The abrogation of Article 370 in 2019 brought all central laws, including the RTE Act, into force in Jammu & Kashmir. In principle, every child aged 6–14 now enjoys the same rights as children across India. But the challenge lies in translating these rights into ground reality. Reports still highlight gaps in infrastructure, teacher availability, transport, and inclusivity, especially in remote blocks like Budhal, Gurez, and border belts of Rajouri and Poonch. To honour the spirit of RTE, the government must ensure that no child is denied access due to poverty, distance, or gender.

The urgency becomes clear when one examines the numbers. According to UDISE+, India saw a decline of 3.7 million school enrolments in 2023–24, with sharp drops at the primary stage. If children are not retained at the secondary level, the situation will only worsen.

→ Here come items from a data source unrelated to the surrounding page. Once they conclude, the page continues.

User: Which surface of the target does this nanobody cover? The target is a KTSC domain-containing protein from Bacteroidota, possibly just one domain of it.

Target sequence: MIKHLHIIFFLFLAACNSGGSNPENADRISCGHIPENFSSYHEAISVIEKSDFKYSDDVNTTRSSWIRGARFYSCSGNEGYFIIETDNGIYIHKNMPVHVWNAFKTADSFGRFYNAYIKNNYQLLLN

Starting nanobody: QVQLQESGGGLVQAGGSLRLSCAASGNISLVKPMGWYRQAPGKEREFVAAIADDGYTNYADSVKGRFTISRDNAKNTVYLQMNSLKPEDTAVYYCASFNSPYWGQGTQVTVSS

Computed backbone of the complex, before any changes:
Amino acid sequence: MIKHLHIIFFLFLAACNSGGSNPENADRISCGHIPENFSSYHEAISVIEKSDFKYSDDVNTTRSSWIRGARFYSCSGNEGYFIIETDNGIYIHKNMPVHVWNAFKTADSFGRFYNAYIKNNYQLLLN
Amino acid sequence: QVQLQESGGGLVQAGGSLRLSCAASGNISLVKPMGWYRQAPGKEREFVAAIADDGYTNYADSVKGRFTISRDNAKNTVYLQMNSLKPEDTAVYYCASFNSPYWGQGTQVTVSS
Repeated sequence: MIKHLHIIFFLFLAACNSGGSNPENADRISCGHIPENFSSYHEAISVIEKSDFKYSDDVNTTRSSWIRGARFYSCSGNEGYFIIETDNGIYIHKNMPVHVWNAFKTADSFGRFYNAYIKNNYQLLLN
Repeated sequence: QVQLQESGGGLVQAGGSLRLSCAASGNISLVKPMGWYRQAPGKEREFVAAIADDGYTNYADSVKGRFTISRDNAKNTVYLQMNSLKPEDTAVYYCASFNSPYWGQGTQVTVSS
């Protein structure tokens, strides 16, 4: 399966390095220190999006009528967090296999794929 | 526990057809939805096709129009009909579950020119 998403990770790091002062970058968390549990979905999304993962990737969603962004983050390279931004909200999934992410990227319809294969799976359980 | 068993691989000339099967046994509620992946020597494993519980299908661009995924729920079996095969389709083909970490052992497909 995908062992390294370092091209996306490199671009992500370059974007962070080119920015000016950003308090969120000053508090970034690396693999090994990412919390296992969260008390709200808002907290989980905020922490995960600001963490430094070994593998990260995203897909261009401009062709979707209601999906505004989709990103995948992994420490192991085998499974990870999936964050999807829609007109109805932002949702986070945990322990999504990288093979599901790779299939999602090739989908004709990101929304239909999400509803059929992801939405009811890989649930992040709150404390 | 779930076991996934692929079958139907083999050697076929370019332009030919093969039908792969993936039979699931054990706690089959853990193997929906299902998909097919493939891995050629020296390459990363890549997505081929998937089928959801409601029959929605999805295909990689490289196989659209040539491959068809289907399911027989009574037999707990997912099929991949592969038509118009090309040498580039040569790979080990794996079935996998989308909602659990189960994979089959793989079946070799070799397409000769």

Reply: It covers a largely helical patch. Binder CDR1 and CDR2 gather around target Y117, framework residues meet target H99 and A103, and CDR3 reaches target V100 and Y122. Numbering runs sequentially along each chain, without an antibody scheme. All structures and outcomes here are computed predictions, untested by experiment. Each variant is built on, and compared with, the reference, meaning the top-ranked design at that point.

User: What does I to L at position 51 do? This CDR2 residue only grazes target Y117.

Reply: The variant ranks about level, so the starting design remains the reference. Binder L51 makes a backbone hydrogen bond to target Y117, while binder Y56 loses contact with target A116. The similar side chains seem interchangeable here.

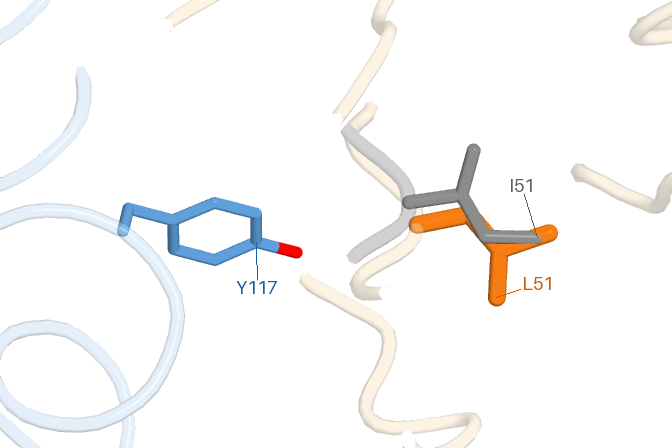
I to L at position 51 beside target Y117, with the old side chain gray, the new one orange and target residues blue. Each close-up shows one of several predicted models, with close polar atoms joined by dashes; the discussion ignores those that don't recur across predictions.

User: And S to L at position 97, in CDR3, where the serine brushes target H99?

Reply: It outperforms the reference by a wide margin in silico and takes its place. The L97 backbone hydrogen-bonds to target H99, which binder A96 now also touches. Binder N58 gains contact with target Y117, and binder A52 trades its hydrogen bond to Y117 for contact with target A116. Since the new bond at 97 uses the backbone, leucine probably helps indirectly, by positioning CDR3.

Jammu & Kashmir today has over 24,000 schools and about 2.6 million students, with an annual per-student spending of nearly ₹1 lakh, one of the highest in the country. The UT’s education outlay is around ₹13,492 crore, yet issues of quality and equity persist. Rationalisation of schools has also led to a decline in government school enrolment, risking exclusion for children in remote hamlets.

Ensuring free schooling up to Class 12 will directly address the dropout crisis. Hidden costs—exam fees, uniforms, transport, digital access—discourage poor families from sending adolescents to secondary schools. For girls, lack of separate toilets and safe transport further compounds the problem. Extending free education would not only guarantee equity but also align with NEP 2020, which envisions universal schooling up to Grade 12 by 2030. In J&K’s conflict-affected and mountainous regions, this step could become a social stabiliser, reducing child labour, early marriages, and frustration among unemployed youth.

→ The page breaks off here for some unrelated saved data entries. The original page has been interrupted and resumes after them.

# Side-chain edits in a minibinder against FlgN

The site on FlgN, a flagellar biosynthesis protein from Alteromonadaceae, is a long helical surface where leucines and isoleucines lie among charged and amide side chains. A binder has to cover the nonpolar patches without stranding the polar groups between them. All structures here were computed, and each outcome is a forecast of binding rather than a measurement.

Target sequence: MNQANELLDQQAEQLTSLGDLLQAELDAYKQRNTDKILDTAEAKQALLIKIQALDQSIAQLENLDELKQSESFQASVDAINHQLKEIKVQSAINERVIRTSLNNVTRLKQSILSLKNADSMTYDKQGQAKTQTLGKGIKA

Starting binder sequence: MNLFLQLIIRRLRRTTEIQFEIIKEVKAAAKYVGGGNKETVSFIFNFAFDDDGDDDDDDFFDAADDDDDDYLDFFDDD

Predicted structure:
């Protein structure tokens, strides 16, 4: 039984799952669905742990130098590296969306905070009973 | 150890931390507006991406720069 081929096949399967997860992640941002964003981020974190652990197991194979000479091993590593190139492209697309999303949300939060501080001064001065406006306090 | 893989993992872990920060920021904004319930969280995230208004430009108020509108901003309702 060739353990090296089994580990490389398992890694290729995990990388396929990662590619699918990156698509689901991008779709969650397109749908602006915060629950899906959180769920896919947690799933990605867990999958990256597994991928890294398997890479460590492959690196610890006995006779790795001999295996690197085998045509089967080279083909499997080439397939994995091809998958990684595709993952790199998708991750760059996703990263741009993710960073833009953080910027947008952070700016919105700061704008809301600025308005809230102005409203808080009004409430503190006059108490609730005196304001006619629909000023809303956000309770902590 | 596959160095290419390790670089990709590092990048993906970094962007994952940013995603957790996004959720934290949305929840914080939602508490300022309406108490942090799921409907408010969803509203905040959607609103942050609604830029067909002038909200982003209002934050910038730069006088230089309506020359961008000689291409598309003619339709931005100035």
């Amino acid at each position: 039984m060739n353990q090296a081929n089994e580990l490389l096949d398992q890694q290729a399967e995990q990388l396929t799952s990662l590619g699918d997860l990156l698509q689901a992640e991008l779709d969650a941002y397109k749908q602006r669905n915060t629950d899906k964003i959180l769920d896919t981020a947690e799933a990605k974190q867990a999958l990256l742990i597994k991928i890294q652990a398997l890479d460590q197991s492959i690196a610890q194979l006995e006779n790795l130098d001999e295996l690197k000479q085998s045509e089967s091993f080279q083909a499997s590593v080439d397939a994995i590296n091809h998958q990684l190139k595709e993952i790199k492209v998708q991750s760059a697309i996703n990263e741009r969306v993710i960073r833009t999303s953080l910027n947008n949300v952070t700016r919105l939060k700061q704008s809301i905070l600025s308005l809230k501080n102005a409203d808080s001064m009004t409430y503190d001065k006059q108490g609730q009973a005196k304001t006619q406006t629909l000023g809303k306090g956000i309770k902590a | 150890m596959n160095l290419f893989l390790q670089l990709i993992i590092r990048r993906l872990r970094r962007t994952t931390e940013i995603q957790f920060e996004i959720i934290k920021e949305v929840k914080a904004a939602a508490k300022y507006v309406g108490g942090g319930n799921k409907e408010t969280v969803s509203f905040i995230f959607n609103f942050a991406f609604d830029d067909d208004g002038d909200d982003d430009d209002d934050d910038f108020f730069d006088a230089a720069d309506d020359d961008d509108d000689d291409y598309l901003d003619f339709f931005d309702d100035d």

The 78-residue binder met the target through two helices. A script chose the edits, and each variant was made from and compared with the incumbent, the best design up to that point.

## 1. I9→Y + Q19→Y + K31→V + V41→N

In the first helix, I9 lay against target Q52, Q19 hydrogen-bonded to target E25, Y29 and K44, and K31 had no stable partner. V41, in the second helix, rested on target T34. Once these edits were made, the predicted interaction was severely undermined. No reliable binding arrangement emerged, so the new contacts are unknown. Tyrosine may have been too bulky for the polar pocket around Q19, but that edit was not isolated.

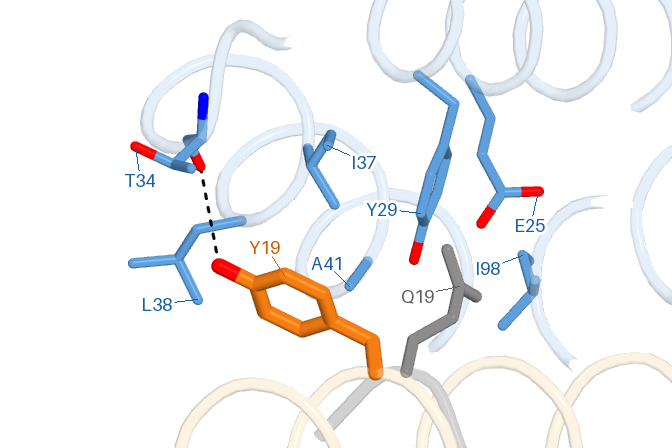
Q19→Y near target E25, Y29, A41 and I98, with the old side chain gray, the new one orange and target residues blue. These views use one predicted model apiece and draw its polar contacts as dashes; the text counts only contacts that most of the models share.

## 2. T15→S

The RTE is more than a legal guarantee; it is a social contract. For J&K, implementing it in full spirit means ensuring functional schools in every neighbourhood, qualified teachers in every classroom, and safe, inclusive infrastructure for every child. Consolidation of schools must not force children to walk unsafe distances. Where geography poses barriers, the state must step in with free transport, residential facilities, and digital learning kits. Special attention must be paid to retaining girls in secondary education, with stipends, bicycles, and sanitary facilities becoming non-negotiables.

In the short term, Jammu & Kashmir should declare free education from Class 1 to 12 across all government schools, including exam fee waivers and transport support for remote areas. At the national level, Parliament should consider amending the RTE Act to extend the right up to 18 years. The UT must also create a Secondary Retention Index to track student progression from Class 8 to 10 to 12, ensuring no child slips through the cracks. Transparent reporting of per-student spending and better utilisation of Samagra Shiksha funds will strengthen accountability.

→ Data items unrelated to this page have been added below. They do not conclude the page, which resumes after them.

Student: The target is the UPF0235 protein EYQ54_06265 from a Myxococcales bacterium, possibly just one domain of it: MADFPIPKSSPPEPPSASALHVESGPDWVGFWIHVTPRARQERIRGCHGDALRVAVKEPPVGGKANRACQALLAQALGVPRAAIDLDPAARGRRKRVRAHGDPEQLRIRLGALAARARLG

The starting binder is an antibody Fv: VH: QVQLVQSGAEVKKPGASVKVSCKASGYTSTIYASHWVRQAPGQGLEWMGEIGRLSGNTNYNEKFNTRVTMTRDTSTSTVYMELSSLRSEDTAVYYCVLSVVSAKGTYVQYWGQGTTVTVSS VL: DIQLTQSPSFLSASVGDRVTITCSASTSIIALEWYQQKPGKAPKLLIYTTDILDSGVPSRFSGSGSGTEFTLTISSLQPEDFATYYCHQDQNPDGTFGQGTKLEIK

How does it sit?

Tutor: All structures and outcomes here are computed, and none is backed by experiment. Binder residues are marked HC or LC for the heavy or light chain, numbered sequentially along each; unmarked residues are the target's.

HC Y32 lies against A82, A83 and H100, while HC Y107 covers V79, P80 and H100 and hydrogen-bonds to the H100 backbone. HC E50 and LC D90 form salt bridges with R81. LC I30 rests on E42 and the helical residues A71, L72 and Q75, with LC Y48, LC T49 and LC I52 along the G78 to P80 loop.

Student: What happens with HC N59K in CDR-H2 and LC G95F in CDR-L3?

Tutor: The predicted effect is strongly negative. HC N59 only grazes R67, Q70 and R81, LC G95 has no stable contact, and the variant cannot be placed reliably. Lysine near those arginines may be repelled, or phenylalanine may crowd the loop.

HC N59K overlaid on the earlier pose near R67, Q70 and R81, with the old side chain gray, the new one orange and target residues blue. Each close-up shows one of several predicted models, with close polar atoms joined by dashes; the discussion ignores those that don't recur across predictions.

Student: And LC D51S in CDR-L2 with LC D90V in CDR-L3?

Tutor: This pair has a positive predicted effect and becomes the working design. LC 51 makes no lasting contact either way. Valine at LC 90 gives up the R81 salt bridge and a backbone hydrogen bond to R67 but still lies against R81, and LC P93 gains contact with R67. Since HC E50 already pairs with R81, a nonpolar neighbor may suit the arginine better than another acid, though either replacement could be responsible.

In 1930, Jammu & Kashmir was among the first in India to make primary education compulsory. Nearly a century later, it can once again lead the way—by becoming the first state or Union Territory to guarantee free education up to Class 12. The vision of NEP 2020, the promise of the Constitution, and the aspirations of J&K’s youth demand nothing less. Investing in secondary education is not merely an expenditure—it is the surest investment in peace, prosperity, and human dignity.